**TASK STATEMENT:**
Your answer should be the records, copied exactly, with the pictures removed.

--*--

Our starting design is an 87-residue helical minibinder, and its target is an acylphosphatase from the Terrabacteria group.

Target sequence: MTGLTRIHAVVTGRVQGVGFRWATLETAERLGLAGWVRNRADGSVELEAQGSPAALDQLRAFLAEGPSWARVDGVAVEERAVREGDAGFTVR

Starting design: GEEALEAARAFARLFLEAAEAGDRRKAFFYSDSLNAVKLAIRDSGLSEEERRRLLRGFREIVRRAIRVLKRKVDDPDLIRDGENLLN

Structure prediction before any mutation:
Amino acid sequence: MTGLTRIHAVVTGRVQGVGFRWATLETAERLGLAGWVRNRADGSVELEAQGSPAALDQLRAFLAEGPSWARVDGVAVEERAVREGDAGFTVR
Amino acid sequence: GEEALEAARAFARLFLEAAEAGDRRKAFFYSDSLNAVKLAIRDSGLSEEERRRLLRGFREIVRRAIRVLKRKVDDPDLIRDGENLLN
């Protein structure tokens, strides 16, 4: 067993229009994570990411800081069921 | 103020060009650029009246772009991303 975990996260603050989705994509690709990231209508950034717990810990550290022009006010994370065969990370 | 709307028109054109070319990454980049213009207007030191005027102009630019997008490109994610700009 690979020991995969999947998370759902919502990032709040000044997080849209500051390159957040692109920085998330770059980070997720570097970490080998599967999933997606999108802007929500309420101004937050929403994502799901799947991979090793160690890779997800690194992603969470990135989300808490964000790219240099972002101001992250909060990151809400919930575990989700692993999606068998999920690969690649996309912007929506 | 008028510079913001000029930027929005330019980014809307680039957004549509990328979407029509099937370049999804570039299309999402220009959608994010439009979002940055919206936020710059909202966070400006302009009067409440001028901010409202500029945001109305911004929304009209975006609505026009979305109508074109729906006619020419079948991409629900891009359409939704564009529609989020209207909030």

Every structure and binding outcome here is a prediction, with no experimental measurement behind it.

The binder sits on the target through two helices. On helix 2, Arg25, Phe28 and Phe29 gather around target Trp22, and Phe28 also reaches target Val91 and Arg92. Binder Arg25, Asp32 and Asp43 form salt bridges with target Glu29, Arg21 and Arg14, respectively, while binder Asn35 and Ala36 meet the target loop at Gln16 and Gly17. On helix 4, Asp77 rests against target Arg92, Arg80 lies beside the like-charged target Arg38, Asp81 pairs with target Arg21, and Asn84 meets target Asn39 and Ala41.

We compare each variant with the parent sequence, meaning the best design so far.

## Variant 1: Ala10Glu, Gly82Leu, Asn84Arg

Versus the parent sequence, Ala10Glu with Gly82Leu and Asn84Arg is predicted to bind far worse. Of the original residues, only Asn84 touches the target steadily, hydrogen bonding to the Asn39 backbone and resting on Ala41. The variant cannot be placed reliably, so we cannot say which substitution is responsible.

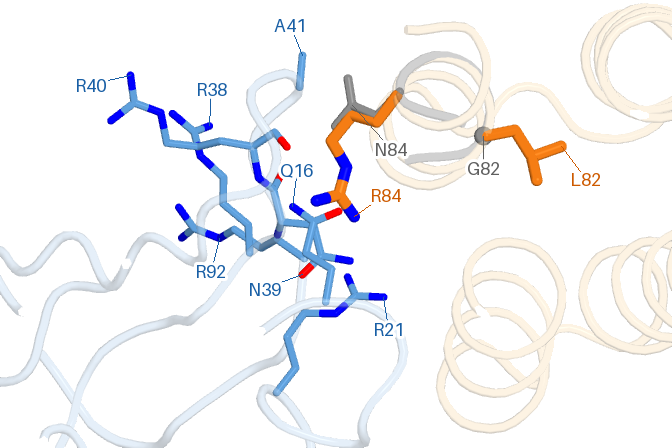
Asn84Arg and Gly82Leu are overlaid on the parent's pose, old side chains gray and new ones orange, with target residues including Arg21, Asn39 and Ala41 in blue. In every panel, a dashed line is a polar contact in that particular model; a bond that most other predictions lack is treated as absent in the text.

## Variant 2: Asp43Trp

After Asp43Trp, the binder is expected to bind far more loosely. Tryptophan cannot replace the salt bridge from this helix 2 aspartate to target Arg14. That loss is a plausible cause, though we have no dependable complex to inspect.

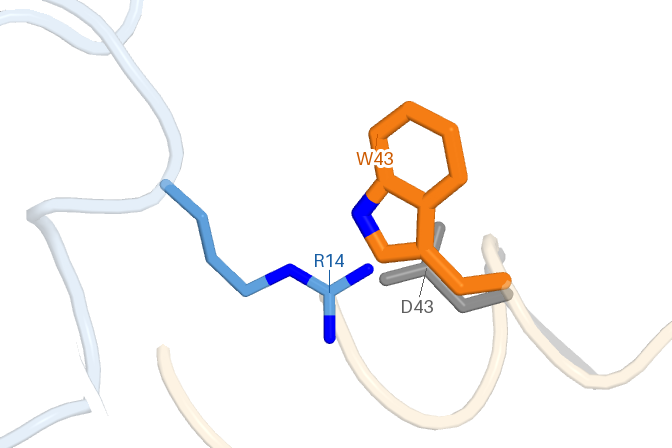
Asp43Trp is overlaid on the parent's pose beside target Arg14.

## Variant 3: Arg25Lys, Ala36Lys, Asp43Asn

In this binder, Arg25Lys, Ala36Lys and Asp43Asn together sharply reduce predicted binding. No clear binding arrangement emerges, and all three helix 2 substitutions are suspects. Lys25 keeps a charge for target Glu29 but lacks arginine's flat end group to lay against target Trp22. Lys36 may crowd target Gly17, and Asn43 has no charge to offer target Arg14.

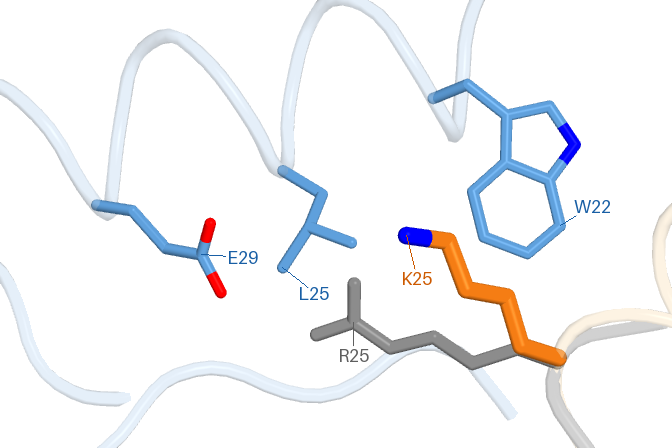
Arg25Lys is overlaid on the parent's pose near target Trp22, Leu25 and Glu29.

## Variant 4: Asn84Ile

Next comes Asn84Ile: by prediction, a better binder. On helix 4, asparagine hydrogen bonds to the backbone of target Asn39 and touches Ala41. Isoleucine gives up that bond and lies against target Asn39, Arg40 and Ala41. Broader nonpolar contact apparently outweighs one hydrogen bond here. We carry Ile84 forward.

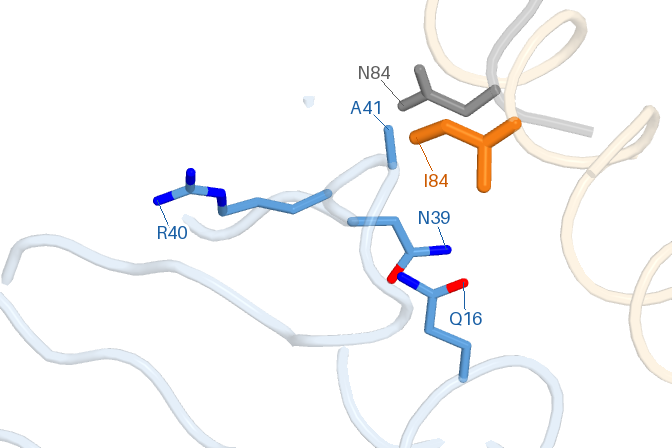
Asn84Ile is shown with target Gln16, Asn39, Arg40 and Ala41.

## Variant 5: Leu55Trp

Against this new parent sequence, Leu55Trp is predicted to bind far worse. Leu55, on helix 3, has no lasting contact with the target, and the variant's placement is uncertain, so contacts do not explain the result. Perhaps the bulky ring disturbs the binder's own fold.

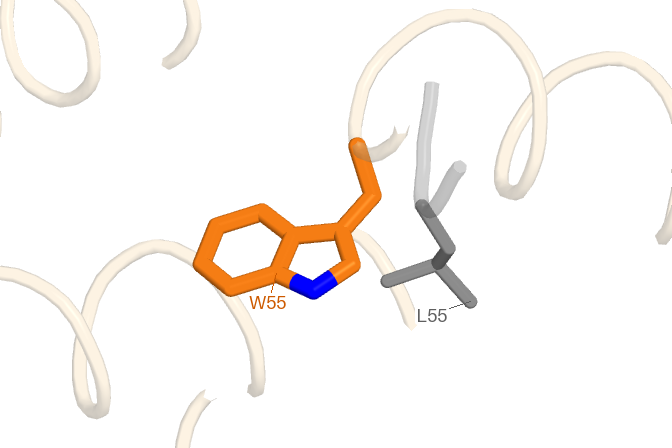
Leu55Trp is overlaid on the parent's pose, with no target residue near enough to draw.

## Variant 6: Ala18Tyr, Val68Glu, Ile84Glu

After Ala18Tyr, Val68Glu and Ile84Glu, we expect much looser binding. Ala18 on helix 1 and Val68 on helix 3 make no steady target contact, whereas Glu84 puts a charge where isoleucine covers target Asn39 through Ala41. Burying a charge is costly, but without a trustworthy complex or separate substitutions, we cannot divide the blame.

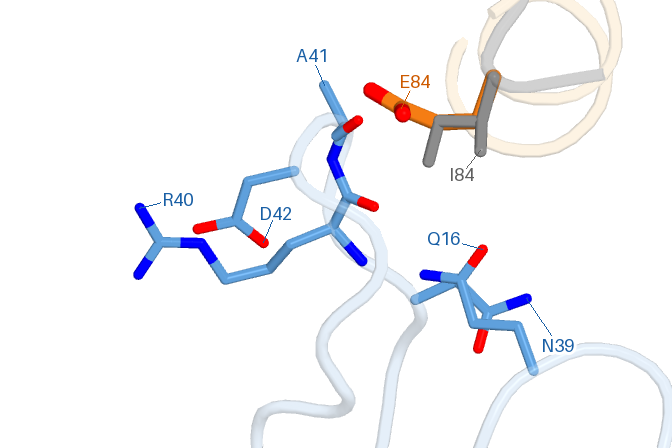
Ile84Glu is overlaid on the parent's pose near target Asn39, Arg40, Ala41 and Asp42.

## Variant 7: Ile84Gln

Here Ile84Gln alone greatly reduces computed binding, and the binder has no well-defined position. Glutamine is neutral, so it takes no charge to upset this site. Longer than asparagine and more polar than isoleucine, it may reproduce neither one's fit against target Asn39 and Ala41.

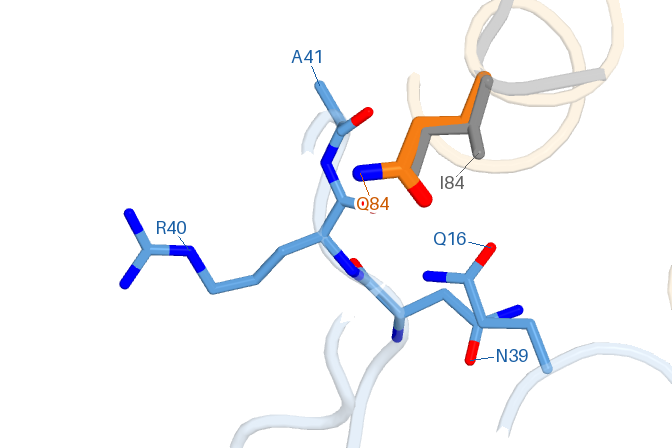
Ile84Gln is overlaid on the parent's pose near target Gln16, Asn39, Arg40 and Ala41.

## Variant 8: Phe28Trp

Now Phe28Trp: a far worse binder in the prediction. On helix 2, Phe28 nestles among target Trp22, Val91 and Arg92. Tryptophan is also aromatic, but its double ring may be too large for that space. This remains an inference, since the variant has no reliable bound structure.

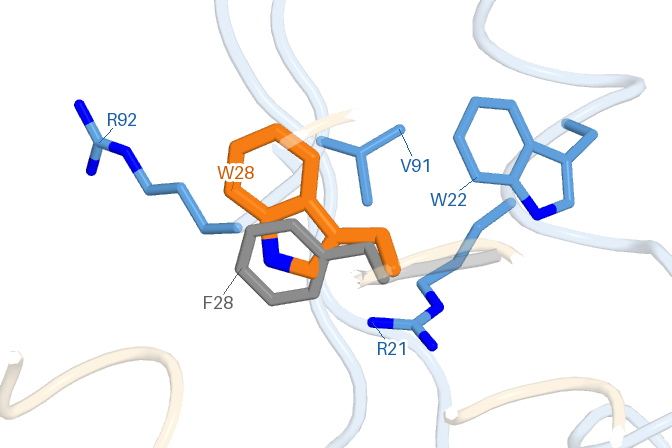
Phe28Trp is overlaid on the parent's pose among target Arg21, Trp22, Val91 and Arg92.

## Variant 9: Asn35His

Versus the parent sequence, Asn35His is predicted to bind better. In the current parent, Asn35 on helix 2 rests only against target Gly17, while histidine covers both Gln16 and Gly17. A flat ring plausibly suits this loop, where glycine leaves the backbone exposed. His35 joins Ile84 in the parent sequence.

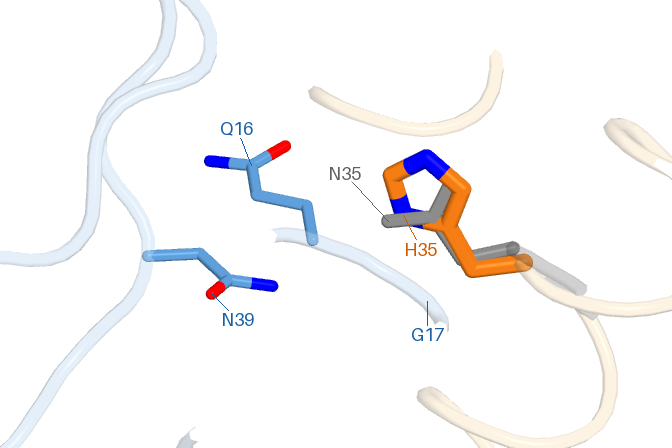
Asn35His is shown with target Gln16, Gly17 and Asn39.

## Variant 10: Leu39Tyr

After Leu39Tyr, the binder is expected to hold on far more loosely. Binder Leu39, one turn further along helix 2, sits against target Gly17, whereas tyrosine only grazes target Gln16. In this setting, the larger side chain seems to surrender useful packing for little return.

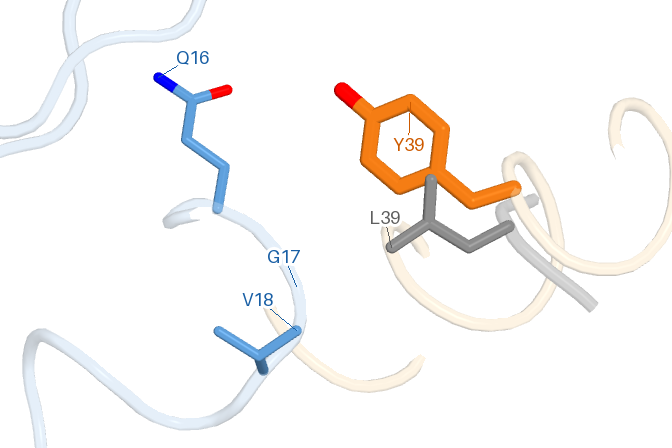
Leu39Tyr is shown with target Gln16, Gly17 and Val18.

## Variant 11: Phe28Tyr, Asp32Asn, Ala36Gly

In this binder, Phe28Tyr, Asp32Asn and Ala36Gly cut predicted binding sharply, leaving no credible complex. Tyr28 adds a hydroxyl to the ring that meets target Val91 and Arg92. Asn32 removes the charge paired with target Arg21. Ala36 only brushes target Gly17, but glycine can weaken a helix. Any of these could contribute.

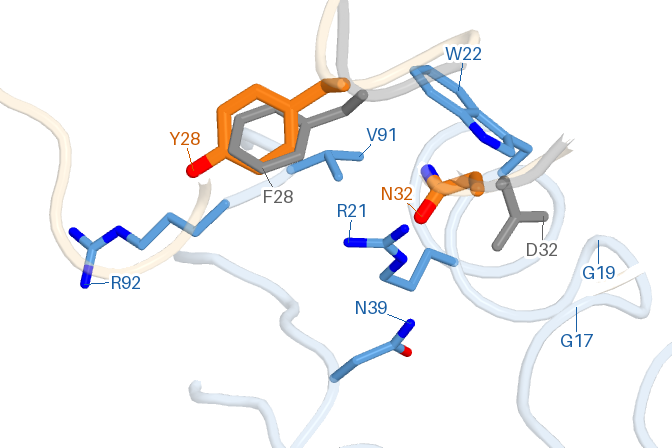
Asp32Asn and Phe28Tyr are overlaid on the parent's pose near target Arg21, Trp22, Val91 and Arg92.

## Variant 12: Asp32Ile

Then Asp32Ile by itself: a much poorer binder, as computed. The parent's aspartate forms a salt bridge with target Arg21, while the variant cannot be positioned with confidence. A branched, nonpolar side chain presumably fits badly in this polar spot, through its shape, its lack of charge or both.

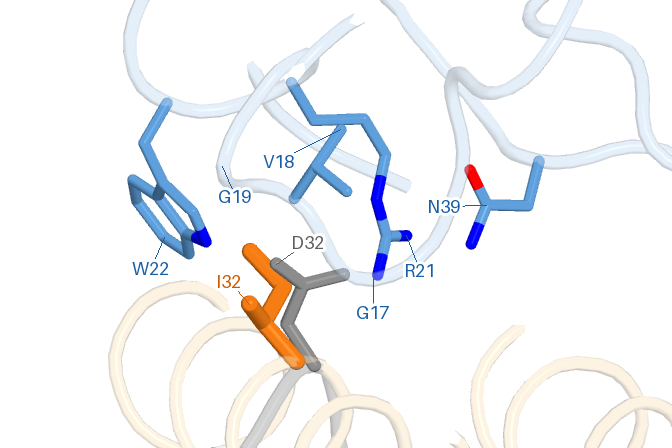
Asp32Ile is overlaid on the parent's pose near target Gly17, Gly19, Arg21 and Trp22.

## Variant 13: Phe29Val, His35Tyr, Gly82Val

--*--

**EXPECTED ANSWER:**
Our starting design is an 87-residue helical minibinder, and its target is an acylphosphatase from the Terrabacteria group.

Target sequence: MTGLTRIHAVVTGRVQGVGFRWATLETAERLGLAGWVRNRADGSVELEAQGSPAALDQLRAFLAEGPSWARVDGVAVEERAVREGDAGFTVR

Starting design: GEEALEAARAFARLFLEAAEAGDRRKAFFYSDSLNAVKLAIRDSGLSEEERRRLLRGFREIVRRAIRVLKRKVDDPDLIRDGENLLN

Structure prediction before any mutation:
Amino acid sequence: MTGLTRIHAVVTGRVQGVGFRWATLETAERLGLAGWVRNRADGSVELEAQGSPAALDQLRAFLAEGPSWARVDGVAVEERAVREGDAGFTVR
Amino acid sequence: GEEALEAARAFARLFLEAAEAGDRRKAFFYSDSLNAVKLAIRDSGLSEEERRRLLRGFREIVRRAIRVLKRKVDDPDLIRDGENLLN
């Protein structure tokens, strides 16, 4: 067993229009994570990411800081069921 | 103020060009650029009246772009991303 975990996260603050989705994509690709990231209508950034717990810990550290022009006010994370065969990370 | 709307028109054109070319990454980049213009207007030191005027102009630019997008490109994610700009 690979020991995969999947998370759902919502990032709040000044997080849209500051390159957040692109920085998330770059980070997720570097970490080998599967999933997606999108802007929500309420101004937050929403994502799901799947991979090793160690890779997800690194992603969470990135989300808490964000790219240099972002101001992250909060990151809400919930575990989700692993999606068998999920690969690649996309912007929506 | 008028510079913001000029930027929005330019980014809307680039957004549509990328979407029509099937370049999804570039299309999402220009959608994010439009979002940055919206936020710059909202966070400006302009009067409440001028901010409202500029945001109305911004929304009209975006609505026009979305109508074109729906006619020419079948991409629900891009359409939704564009529609989020209207909030």

Every structure and binding outcome here is a prediction, with no experimental measurement behind it.

The binder sits on the target through two helices. On helix 2, Arg25, Phe28 and Phe29 gather around target Trp22, and Phe28 also reaches target Val91 and Arg92. Binder Arg25, Asp32 and Asp43 form salt bridges with target Glu29, Arg21 and Arg14, respectively, while binder Asn35 and Ala36 meet the target loop at Gln16 and Gly17. On helix 4, Asp77 rests against target Arg92, Arg80 lies beside the like-charged target Arg38, Asp81 pairs with target Arg21, and Asn84 meets target Asn39 and Ala41.

We compare each variant with the parent sequence, meaning the best design so far.

## Variant 1: Ala10Glu, Gly82Leu, Asn84Arg

Versus the parent sequence, Ala10Glu with Gly82Leu and Asn84Arg is predicted to bind far worse. Of the original residues, only Asn84 touches the target steadily, hydrogen bonding to the Asn39 backbone and resting on Ala41. The variant cannot be placed reliably, so we cannot say which substitution is responsible.

Asn84Arg and Gly82Leu are overlaid on the parent's pose, old side chains gray and new ones orange, with target residues including Arg21, Asn39 and Ala41 in blue. In every panel, a dashed line is a polar contact in that particular model; a bond that most other predictions lack is treated as absent in the text.

## Variant 2: Asp43Trp

After Asp43Trp, the binder is expected to bind far more loosely. Tryptophan cannot replace the salt bridge from this helix 2 aspartate to target Arg14. That loss is a plausible cause, though we have no dependable complex to inspect.

Asp43Trp is overlaid on the parent's pose beside target Arg14.

## Variant 3: Arg25Lys, Ala36Lys, Asp43Asn

In this binder, Arg25Lys, Ala36Lys and Asp43Asn together sharply reduce predicted binding. No clear binding arrangement emerges, and all three helix 2 substitutions are suspects. Lys25 keeps a charge for target Glu29 but lacks arginine's flat end group to lay against target Trp22. Lys36 may crowd target Gly17, and Asn43 has no charge to offer target Arg14.

Arg25Lys is overlaid on the parent's pose near target Trp22, Leu25 and Glu29.

## Variant 4: Asn84Ile

Next comes Asn84Ile: by prediction, a better binder. On helix 4, asparagine hydrogen bonds to the backbone of target Asn39 and touches Ala41. Isoleucine gives up that bond and lies against target Asn39, Arg40 and Ala41. Broader nonpolar contact apparently outweighs one hydrogen bond here. We carry Ile84 forward.

Asn84Ile is shown with target Gln16, Asn39, Arg40 and Ala41.

## Variant 5: Leu55Trp

Against this new parent sequence, Leu55Trp is predicted to bind far worse. Leu55, on helix 3, has no lasting contact with the target, and the variant's placement is uncertain, so contacts do not explain the result. Perhaps the bulky ring disturbs the binder's own fold.

Leu55Trp is overlaid on the parent's pose, with no target residue near enough to draw.

## Variant 6: Ala18Tyr, Val68Glu, Ile84Glu

After Ala18Tyr, Val68Glu and Ile84Glu, we expect much looser binding. Ala18 on helix 1 and Val68 on helix 3 make no steady target contact, whereas Glu84 puts a charge where isoleucine covers target Asn39 through Ala41. Burying a charge is costly, but without a trustworthy complex or separate substitutions, we cannot divide the blame.

Ile84Glu is overlaid on the parent's pose near target Asn39, Arg40, Ala41 and Asp42.

## Variant 7: Ile84Gln

Here Ile84Gln alone greatly reduces computed binding, and the binder has no well-defined position. Glutamine is neutral, so it takes no charge to upset this site. Longer than asparagine and more polar than isoleucine, it may reproduce neither one's fit against target Asn39 and Ala41.

Ile84Gln is overlaid on the parent's pose near target Gln16, Asn39, Arg40 and Ala41.

## Variant 8: Phe28Trp

Now Phe28Trp: a far worse binder in the prediction. On helix 2, Phe28 nestles among target Trp22, Val91 and Arg92. Tryptophan is also aromatic, but its double ring may be too large for that space. This remains an inference, since the variant has no reliable bound structure.

Phe28Trp is overlaid on the parent's pose among target Arg21, Trp22, Val91 and Arg92.

## Variant 9: Asn35His

Versus the parent sequence, Asn35His is predicted to bind better. In the current parent, Asn35 on helix 2 rests only against target Gly17, while histidine covers both Gln16 and Gly17. A flat ring plausibly suits this loop, where glycine leaves the backbone exposed. His35 joins Ile84 in the parent sequence.

Asn35His is shown with target Gln16, Gly17 and Asn39.

## Variant 10: Leu39Tyr

After Leu39Tyr, the binder is expected to hold on far more loosely. Binder Leu39, one turn further along helix 2, sits against target Gly17, whereas tyrosine only grazes target Gln16. In this setting, the larger side chain seems to surrender useful packing for little return.

Leu39Tyr is shown with target Gln16, Gly17 and Val18.

## Variant 11: Phe28Tyr, Asp32Asn, Ala36Gly

In this binder, Phe28Tyr, Asp32Asn and Ala36Gly cut predicted binding sharply, leaving no credible complex. Tyr28 adds a hydroxyl to the ring that meets target Val91 and Arg92. Asn32 removes the charge paired with target Arg21. Ala36 only brushes target Gly17, but glycine can weaken a helix. Any of these could contribute.

Asp32Asn and Phe28Tyr are overlaid on the parent's pose near target Arg21, Trp22, Val91 and Arg92.

## Variant 12: Asp32Ile

Then Asp32Ile by itself: a much poorer binder, as computed. The parent's aspartate forms a salt bridge with target Arg21, while the variant cannot be positioned with confidence. A branched, nonpolar side chain presumably fits badly in this polar spot, through its shape, its lack of charge or both.

Asp32Ile is overlaid on the parent's pose near target Gly17, Gly19, Arg21 and Trp22.

## Variant 13: Phe29Val, His35Tyr, Gly82Val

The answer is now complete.